Problem -> Out of the entries that follow, copy each line containing "binding".

· · ·

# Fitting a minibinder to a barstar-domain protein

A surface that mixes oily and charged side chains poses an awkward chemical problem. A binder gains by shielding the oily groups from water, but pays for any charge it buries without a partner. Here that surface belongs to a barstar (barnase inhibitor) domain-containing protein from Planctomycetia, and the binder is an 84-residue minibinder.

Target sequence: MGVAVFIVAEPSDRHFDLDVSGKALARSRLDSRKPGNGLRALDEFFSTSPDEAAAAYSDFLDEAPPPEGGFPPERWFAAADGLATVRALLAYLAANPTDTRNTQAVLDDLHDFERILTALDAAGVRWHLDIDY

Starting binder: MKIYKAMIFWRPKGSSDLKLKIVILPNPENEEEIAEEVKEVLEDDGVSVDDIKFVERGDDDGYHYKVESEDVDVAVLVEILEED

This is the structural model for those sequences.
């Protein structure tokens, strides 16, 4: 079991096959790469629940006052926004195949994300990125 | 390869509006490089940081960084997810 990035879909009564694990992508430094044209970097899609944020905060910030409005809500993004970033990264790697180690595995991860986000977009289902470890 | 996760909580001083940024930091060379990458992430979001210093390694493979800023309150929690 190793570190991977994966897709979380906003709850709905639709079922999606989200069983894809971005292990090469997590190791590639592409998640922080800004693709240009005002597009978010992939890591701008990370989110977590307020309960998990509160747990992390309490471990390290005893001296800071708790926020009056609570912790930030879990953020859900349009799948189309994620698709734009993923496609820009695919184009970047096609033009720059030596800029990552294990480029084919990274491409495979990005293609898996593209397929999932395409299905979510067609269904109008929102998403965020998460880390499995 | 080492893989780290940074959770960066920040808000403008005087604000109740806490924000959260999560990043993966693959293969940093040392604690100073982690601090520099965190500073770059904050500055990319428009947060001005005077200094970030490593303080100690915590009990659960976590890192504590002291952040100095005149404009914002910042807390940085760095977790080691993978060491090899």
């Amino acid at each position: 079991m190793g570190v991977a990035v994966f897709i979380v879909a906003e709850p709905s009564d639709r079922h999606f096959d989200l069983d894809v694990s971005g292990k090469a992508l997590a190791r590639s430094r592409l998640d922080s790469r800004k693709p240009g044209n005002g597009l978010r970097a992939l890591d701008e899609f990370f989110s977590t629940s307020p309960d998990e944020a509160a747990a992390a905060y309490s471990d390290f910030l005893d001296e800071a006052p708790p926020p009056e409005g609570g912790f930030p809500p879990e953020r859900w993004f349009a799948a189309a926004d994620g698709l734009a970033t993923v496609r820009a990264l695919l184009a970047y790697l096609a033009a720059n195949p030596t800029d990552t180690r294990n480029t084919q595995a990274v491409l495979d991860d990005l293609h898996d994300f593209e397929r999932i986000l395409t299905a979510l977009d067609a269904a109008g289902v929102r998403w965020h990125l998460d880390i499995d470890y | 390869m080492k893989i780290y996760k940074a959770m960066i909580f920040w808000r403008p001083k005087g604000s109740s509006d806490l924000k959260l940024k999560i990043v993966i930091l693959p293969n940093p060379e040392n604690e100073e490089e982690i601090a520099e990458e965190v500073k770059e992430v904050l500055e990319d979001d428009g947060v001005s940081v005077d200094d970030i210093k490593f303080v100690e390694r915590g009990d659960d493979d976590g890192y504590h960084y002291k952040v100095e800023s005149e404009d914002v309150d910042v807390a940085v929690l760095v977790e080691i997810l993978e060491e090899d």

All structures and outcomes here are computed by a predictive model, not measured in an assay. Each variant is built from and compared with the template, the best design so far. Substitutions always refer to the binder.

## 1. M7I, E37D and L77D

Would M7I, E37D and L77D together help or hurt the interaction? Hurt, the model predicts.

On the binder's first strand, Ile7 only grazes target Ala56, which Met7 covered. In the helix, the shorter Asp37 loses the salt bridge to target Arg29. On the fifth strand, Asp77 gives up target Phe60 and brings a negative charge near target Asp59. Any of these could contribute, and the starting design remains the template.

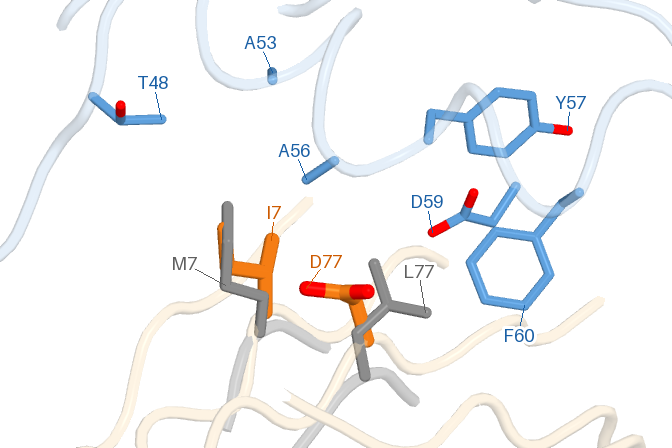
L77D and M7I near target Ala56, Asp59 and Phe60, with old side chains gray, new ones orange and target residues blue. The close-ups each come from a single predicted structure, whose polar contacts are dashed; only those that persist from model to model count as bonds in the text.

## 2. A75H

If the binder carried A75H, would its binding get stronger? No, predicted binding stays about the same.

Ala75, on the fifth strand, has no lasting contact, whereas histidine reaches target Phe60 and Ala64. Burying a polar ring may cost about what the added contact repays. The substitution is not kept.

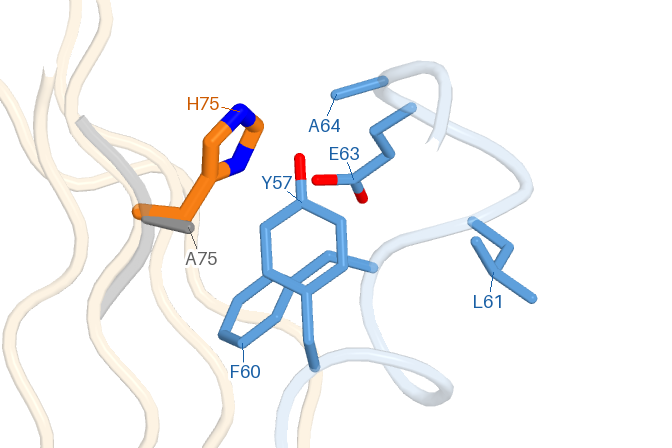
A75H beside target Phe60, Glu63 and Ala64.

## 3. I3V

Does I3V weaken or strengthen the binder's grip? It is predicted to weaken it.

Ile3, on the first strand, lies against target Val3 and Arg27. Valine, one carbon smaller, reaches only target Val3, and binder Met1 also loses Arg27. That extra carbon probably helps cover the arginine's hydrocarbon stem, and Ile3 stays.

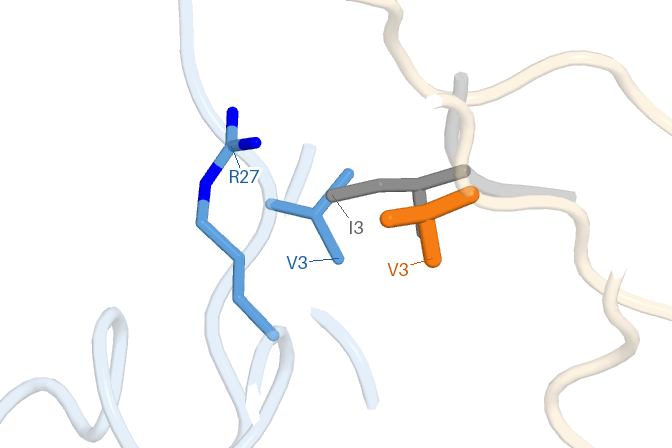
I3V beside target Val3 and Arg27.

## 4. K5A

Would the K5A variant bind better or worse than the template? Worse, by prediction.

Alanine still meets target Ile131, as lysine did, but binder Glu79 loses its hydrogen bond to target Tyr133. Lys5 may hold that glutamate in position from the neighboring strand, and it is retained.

· · ·

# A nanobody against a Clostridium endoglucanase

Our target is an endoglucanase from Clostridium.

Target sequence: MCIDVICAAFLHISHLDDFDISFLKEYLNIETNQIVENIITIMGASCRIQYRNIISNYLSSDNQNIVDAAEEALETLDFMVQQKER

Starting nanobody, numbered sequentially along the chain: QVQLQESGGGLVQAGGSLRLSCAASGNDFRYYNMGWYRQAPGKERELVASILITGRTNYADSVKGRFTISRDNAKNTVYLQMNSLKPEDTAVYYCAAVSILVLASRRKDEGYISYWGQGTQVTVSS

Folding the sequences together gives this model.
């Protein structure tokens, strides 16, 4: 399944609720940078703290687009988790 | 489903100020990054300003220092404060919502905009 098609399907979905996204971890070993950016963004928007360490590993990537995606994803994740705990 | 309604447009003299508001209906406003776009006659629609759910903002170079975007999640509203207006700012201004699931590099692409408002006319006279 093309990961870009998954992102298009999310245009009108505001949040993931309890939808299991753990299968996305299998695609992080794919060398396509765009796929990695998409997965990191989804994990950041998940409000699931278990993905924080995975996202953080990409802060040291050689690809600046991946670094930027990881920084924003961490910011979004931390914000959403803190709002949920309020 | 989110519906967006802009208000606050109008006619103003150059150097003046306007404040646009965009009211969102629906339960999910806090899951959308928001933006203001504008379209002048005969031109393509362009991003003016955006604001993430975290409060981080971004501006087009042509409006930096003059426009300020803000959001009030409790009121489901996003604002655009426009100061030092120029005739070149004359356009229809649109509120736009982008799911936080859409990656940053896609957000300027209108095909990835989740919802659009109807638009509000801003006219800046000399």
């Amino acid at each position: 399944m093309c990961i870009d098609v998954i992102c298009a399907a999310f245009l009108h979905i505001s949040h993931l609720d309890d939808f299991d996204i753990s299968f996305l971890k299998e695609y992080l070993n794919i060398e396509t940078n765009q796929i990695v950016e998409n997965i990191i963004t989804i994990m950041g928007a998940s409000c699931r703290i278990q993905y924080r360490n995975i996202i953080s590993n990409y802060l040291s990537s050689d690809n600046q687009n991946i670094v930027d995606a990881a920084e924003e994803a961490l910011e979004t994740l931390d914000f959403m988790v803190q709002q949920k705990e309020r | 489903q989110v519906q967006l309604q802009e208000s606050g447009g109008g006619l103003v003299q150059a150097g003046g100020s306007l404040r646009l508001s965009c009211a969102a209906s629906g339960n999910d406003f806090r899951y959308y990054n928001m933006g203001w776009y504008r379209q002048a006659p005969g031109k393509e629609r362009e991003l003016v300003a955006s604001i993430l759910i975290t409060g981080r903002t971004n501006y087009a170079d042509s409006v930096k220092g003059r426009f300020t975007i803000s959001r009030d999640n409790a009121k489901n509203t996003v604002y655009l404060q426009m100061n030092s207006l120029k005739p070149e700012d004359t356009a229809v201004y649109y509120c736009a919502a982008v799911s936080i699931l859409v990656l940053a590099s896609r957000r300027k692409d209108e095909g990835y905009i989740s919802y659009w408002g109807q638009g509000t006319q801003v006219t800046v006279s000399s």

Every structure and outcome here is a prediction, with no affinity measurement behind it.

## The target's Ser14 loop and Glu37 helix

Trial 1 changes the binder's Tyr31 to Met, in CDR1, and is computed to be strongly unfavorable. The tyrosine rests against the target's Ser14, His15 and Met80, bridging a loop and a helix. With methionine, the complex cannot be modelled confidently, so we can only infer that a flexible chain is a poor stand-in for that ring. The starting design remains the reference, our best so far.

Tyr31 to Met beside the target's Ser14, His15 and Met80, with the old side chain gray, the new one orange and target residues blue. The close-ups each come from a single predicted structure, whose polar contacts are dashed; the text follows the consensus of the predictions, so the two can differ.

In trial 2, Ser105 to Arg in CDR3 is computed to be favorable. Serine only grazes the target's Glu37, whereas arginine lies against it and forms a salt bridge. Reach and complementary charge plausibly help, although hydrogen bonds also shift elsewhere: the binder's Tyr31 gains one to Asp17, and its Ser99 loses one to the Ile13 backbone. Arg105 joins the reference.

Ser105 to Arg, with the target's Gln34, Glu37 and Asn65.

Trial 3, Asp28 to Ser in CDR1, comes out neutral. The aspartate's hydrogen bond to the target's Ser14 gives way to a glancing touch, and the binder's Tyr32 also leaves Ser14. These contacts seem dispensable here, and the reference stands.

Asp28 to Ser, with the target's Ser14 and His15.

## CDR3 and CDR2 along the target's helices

· · ·

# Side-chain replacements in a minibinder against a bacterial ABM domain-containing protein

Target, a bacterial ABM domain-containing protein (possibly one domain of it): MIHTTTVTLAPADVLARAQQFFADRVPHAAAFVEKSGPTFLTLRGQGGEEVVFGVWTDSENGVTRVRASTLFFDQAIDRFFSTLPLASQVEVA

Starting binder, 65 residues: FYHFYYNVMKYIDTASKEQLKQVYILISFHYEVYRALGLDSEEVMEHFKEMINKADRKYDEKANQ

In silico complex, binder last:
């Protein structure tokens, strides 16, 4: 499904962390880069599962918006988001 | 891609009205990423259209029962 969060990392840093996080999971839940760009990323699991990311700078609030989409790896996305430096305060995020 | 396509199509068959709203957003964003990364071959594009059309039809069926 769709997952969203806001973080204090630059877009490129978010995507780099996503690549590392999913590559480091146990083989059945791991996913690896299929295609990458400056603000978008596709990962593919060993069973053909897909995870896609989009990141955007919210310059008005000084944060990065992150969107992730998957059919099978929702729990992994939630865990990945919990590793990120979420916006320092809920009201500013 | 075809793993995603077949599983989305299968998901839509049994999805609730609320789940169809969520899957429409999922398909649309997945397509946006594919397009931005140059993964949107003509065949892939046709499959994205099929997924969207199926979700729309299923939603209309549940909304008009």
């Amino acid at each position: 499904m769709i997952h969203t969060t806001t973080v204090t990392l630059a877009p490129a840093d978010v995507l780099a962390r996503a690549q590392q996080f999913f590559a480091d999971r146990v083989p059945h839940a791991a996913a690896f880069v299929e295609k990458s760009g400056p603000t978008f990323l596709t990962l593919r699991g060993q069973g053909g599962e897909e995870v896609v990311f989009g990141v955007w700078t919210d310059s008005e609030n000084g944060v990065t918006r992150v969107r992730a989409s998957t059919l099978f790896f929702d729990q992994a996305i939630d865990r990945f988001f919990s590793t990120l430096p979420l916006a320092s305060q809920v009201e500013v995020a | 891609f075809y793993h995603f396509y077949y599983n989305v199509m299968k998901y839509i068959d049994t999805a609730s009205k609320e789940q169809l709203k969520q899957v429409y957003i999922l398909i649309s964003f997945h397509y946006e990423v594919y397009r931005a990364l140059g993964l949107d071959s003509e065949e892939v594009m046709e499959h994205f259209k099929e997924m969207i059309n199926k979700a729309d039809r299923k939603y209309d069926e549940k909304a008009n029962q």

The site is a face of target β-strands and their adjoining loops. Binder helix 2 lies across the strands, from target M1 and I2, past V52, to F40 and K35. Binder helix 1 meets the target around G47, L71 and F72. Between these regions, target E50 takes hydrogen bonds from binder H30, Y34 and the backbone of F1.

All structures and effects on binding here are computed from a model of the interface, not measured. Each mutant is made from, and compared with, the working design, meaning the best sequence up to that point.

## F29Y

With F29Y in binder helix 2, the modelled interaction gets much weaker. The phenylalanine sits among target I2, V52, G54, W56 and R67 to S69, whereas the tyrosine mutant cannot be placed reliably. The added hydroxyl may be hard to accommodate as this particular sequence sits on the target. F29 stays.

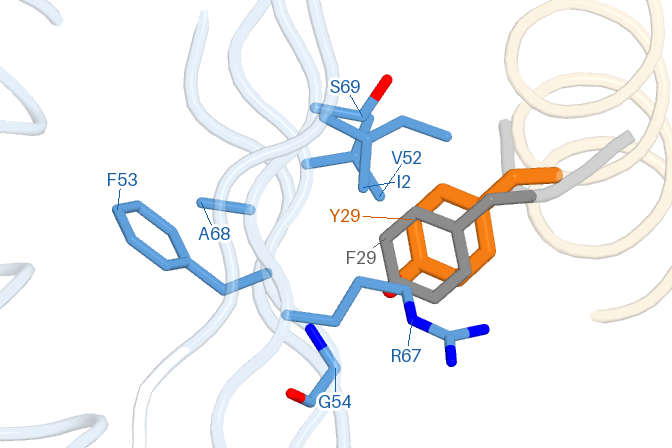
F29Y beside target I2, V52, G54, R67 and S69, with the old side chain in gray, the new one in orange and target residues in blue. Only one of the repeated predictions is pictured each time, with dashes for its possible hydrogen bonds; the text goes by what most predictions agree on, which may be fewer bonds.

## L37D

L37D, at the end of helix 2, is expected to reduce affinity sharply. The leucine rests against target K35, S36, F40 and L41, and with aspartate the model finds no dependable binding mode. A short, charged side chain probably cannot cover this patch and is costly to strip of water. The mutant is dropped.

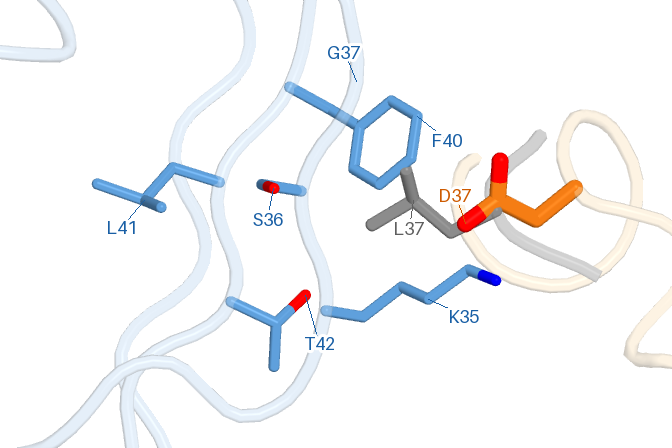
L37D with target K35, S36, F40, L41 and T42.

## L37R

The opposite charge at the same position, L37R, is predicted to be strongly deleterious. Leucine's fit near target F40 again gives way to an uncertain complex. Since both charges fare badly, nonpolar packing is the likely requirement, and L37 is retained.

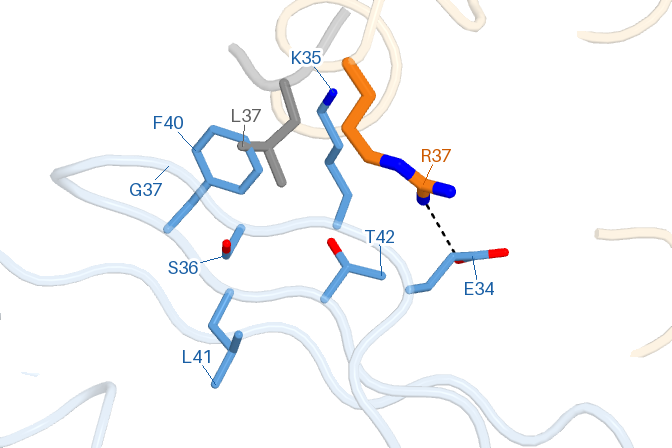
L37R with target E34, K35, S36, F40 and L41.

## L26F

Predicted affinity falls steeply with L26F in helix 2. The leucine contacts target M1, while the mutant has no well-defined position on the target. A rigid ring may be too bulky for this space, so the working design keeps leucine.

· · ·

Written response ->
If the binder carried A75H, would its binding get stronger? No, predicted binding stays about the same.
All structures and effects on binding here are computed from a model of the interface, not measured. Each mutant is made from, and compared with, the working design, meaning the best sequence up to that point.
L37D, at the end of helix 2, is expected to reduce affinity sharply. The leucine rests against target K35, S36, F40 and L41, and with aspartate the model finds no dependable binding mode. A short, charged side chain probably cannot cover this patch and is costly to strip of water. The mutant is dropped.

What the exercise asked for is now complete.